• EXERCISE PROMPT:
Take every line in the entries that includes the word "text" and copy it.

(SOURCE MATERIAL Opens)

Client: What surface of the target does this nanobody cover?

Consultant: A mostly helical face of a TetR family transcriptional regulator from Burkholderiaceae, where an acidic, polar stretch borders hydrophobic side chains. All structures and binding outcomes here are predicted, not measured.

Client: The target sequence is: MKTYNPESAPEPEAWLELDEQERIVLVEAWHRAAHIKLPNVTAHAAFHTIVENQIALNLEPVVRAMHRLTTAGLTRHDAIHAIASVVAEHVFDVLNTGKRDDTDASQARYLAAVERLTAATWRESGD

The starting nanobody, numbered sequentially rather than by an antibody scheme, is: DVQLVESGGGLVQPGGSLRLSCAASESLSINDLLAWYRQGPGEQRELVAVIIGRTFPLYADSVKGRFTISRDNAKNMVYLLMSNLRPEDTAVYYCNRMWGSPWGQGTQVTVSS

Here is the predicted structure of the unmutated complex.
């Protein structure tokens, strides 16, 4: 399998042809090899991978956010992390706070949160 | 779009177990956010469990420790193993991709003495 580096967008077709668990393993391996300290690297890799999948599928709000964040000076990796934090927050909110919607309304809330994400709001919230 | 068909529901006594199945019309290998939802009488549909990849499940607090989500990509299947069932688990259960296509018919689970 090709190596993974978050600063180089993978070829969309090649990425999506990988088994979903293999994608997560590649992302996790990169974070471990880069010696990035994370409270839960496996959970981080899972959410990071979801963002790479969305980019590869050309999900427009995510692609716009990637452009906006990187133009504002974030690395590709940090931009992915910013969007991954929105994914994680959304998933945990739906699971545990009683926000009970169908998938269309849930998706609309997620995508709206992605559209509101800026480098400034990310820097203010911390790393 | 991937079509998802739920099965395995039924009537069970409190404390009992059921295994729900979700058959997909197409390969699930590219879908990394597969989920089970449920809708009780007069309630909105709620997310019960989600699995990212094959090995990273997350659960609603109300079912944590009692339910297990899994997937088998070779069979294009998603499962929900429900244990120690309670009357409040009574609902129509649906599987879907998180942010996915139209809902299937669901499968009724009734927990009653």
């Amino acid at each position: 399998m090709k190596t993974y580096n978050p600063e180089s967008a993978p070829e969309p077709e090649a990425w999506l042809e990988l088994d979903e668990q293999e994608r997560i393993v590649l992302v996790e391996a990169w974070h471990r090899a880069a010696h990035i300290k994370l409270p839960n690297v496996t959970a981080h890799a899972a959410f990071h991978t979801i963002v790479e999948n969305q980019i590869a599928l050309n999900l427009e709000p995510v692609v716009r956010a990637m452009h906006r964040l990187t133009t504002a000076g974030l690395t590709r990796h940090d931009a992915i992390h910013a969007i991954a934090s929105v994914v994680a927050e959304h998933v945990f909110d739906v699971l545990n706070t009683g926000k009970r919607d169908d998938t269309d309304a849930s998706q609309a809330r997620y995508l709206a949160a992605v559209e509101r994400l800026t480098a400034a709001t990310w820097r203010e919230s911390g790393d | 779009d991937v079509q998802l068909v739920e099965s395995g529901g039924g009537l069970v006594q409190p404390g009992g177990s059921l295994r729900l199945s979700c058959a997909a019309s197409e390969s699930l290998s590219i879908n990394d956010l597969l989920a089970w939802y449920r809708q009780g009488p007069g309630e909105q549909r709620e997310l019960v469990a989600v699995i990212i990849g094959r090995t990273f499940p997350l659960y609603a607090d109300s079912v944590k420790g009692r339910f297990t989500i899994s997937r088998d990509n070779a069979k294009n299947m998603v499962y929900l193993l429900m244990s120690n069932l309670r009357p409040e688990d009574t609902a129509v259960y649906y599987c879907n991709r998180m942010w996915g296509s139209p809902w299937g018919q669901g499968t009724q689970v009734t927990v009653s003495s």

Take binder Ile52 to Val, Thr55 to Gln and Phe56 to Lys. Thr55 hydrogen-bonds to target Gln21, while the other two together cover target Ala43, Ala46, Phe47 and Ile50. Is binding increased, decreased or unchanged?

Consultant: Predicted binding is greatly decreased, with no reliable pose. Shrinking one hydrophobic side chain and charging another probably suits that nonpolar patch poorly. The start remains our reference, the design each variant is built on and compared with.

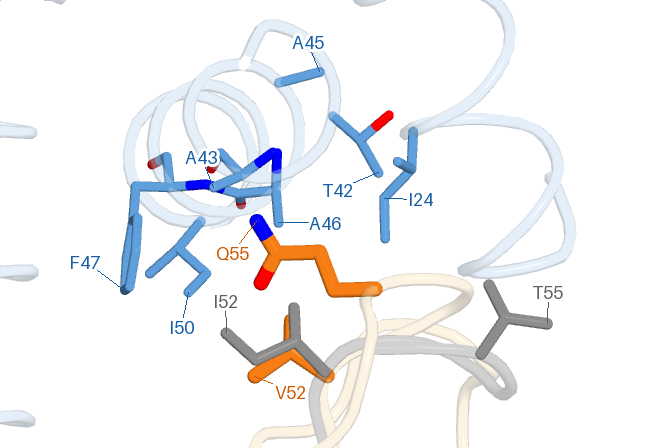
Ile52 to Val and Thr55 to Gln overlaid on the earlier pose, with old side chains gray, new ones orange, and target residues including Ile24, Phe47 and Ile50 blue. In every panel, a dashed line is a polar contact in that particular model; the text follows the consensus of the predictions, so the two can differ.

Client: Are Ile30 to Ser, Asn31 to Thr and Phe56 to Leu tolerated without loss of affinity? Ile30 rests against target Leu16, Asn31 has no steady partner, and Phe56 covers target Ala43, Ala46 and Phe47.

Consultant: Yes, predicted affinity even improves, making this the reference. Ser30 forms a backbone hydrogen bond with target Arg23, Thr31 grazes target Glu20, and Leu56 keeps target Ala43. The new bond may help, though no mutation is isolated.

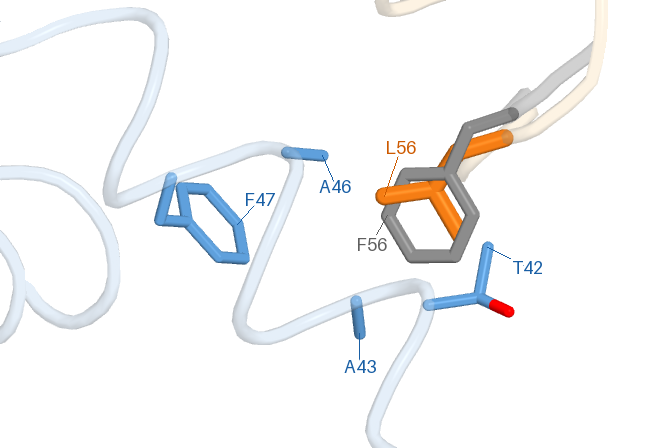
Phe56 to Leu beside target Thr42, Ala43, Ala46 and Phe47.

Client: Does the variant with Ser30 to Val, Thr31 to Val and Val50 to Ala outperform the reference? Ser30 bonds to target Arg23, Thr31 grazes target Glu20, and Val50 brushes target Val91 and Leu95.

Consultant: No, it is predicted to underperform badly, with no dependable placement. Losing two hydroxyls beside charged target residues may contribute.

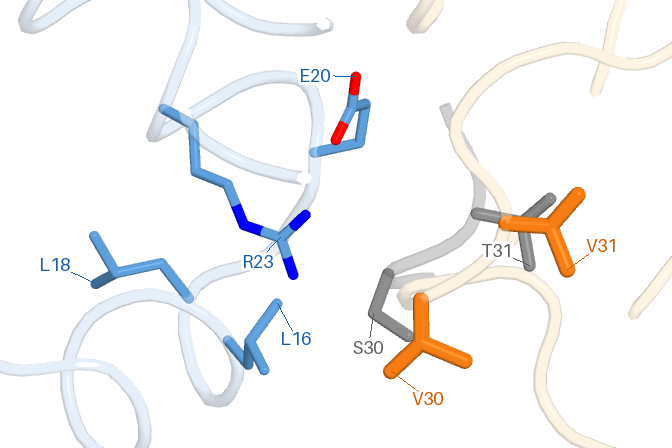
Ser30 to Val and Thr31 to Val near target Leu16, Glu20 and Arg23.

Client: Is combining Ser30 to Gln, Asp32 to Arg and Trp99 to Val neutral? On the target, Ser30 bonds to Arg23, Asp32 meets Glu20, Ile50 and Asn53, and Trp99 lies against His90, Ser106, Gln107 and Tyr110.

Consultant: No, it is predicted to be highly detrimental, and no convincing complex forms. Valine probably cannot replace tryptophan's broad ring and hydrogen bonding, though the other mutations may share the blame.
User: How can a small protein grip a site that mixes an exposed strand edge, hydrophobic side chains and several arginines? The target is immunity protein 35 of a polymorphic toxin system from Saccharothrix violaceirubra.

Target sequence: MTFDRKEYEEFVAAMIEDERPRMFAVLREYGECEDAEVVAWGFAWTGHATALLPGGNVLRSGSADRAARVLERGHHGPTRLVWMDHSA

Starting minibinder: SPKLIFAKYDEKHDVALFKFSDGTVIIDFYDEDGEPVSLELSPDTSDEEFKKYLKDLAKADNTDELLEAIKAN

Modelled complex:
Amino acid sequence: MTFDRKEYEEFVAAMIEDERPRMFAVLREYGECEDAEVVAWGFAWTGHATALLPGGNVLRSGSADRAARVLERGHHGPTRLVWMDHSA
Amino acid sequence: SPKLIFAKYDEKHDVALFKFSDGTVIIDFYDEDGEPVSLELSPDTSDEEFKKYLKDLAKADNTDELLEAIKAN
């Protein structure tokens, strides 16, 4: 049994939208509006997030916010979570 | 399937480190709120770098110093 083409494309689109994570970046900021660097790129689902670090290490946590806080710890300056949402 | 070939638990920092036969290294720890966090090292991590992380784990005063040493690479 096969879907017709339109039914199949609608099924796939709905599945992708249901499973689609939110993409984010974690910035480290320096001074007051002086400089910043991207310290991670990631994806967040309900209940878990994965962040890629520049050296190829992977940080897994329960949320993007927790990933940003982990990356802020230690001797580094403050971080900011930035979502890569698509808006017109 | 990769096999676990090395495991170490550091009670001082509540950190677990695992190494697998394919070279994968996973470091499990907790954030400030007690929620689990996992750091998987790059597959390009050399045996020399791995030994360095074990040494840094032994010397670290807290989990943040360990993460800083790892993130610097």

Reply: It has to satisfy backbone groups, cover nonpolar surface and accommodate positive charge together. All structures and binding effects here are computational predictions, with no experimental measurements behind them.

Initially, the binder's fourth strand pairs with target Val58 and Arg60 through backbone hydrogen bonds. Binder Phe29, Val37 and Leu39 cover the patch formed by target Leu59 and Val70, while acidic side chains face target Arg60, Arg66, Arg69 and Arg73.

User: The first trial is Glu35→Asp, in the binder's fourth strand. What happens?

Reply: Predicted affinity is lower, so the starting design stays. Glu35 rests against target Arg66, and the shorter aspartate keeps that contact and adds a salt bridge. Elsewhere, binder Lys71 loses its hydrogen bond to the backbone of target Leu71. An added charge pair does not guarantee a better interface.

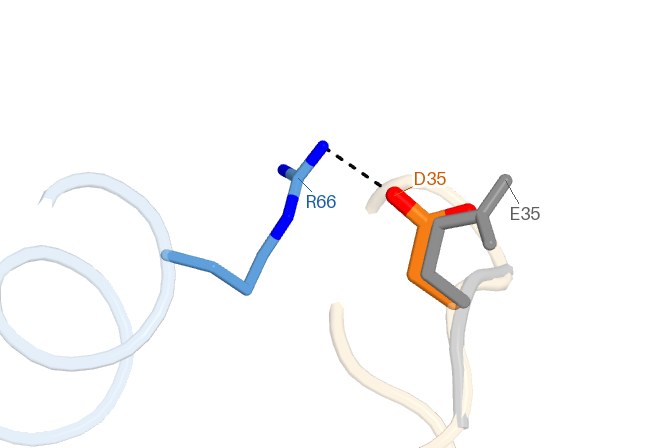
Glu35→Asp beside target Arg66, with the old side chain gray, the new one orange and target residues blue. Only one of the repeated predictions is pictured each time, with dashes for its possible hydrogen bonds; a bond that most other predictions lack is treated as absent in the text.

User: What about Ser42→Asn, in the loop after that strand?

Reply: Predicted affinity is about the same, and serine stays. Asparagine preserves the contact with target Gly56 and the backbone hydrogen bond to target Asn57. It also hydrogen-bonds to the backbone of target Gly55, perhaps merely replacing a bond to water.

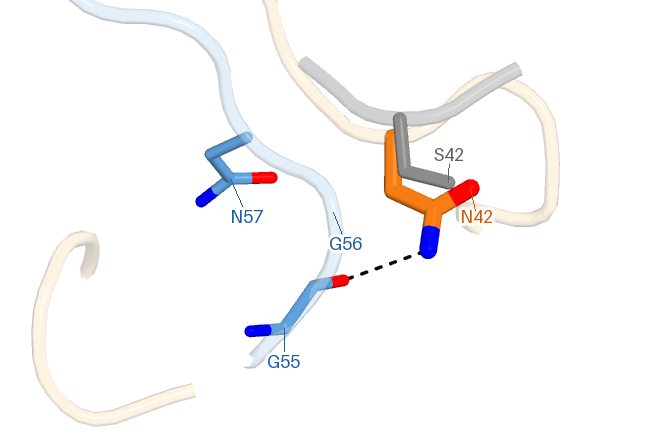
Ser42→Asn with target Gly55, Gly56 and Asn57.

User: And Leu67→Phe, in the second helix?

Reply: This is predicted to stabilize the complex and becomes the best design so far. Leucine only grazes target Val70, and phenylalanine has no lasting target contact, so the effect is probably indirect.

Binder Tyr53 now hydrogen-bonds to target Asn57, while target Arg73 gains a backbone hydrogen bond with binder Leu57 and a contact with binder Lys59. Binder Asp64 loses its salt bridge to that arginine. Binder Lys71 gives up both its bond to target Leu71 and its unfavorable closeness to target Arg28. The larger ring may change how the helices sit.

(SOURCE MATERIAL Closes)

• RESULT:
Ile52 to Val and Thr55 to Gln overlaid on the earlier pose, with old side chains gray, new ones orange, and target residues including Ile24, Phe47 and Ile50 blue. In every panel, a dashed line is a polar contact in that particular model; the text follows the consensus of the predictions, so the two can differ.
Glu35→Asp beside target Arg66, with the old side chain gray, the new one orange and target residues blue. Only one of the repeated predictions is pictured each time, with dashes for its possible hydrogen bonds; a bond that most other predictions lack is treated as absent in the text.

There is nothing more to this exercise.